* **Exercise materials**
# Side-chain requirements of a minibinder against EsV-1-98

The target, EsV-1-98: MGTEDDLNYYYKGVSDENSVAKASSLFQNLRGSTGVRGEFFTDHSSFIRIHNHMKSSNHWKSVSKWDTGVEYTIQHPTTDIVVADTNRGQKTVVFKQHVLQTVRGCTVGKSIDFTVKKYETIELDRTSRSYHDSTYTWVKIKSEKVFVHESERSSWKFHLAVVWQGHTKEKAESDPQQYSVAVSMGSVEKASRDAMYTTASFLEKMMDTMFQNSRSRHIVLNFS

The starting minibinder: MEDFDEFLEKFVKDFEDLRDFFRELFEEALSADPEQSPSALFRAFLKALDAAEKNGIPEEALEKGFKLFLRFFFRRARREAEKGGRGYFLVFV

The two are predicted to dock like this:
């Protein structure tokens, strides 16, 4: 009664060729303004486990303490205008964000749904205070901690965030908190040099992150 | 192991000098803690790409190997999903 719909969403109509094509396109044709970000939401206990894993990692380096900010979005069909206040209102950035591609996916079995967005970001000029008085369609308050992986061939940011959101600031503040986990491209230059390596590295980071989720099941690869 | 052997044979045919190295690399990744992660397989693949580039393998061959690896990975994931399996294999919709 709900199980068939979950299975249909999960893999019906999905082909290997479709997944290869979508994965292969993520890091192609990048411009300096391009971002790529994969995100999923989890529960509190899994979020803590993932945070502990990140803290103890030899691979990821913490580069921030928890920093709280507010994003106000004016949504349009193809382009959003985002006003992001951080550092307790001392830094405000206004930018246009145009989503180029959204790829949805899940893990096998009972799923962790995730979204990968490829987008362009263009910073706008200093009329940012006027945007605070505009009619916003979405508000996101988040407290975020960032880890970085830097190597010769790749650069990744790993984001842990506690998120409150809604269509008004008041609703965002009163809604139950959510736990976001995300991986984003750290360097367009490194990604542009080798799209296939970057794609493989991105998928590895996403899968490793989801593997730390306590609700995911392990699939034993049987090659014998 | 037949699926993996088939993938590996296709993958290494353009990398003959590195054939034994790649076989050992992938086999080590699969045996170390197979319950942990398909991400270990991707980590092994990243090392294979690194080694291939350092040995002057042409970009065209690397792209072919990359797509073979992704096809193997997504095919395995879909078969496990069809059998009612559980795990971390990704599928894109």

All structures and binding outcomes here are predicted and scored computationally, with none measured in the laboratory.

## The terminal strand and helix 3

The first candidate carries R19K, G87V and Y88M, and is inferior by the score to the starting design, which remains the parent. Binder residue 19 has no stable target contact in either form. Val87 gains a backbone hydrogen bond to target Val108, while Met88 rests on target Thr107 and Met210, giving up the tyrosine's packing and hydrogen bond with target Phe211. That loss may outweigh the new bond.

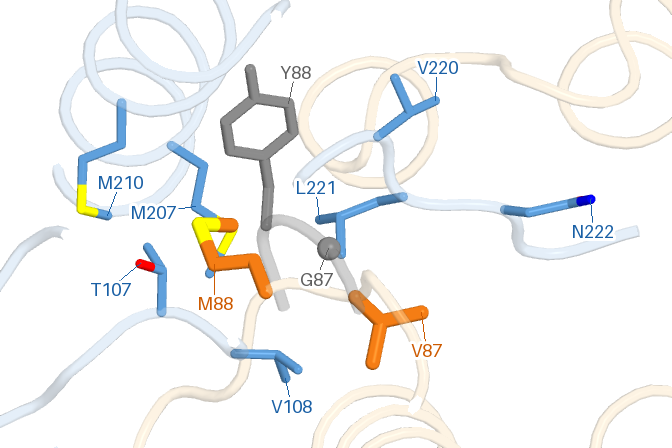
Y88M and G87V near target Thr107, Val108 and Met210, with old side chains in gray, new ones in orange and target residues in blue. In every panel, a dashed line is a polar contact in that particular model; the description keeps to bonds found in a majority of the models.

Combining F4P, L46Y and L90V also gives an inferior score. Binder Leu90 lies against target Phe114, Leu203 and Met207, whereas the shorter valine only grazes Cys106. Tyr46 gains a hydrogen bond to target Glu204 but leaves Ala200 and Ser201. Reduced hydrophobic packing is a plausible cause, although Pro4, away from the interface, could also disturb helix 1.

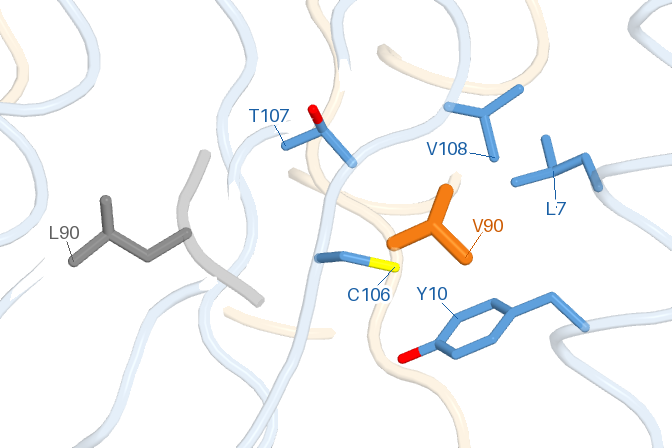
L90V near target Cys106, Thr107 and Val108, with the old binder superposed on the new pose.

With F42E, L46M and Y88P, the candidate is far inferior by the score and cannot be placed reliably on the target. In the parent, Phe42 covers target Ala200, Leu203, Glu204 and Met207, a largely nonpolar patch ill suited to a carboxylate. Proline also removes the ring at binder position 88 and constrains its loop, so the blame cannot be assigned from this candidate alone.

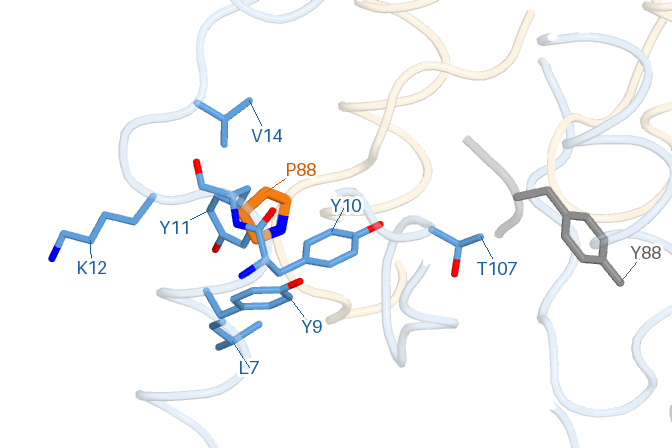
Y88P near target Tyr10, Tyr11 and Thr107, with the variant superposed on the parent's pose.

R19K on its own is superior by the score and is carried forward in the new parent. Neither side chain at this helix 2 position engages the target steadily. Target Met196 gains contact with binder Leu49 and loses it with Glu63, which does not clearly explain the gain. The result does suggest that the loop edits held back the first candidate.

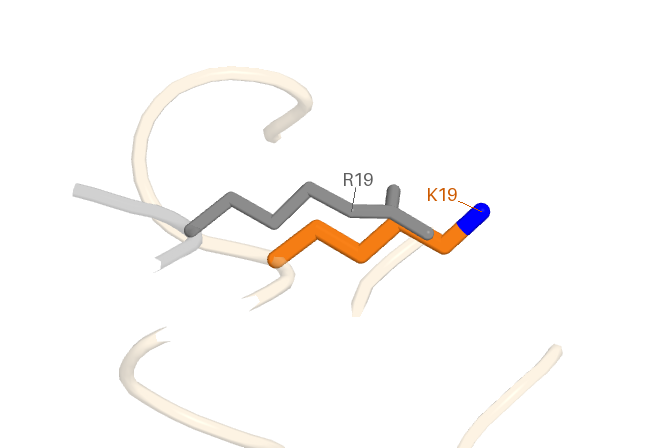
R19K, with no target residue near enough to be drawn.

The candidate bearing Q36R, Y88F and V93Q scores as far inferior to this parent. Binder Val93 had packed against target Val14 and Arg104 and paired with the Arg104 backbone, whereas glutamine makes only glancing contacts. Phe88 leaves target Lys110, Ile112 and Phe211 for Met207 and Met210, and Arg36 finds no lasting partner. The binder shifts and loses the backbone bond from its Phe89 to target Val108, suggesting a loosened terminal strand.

* **Task**
Among the lines above, the one with "With F42E, L46M" opens the part to repeat and the one with "Y88P near target" closes it; repeat only that part exactly, with no pictures.

* **Solution for this problem**
With F42E, L46M and Y88P, the candidate is far inferior by the score and cannot be placed reliably on the target. In the parent, Phe42 covers target Ala200, Leu203, Glu204 and Met207, a largely nonpolar patch ill suited to a carboxylate. Proline also removes the ring at binder position 88 and constrains its loop, so the blame cannot be assigned from this candidate alone.

Y88P near target Tyr10, Tyr11 and Thr107, with the variant superposed on the parent's pose.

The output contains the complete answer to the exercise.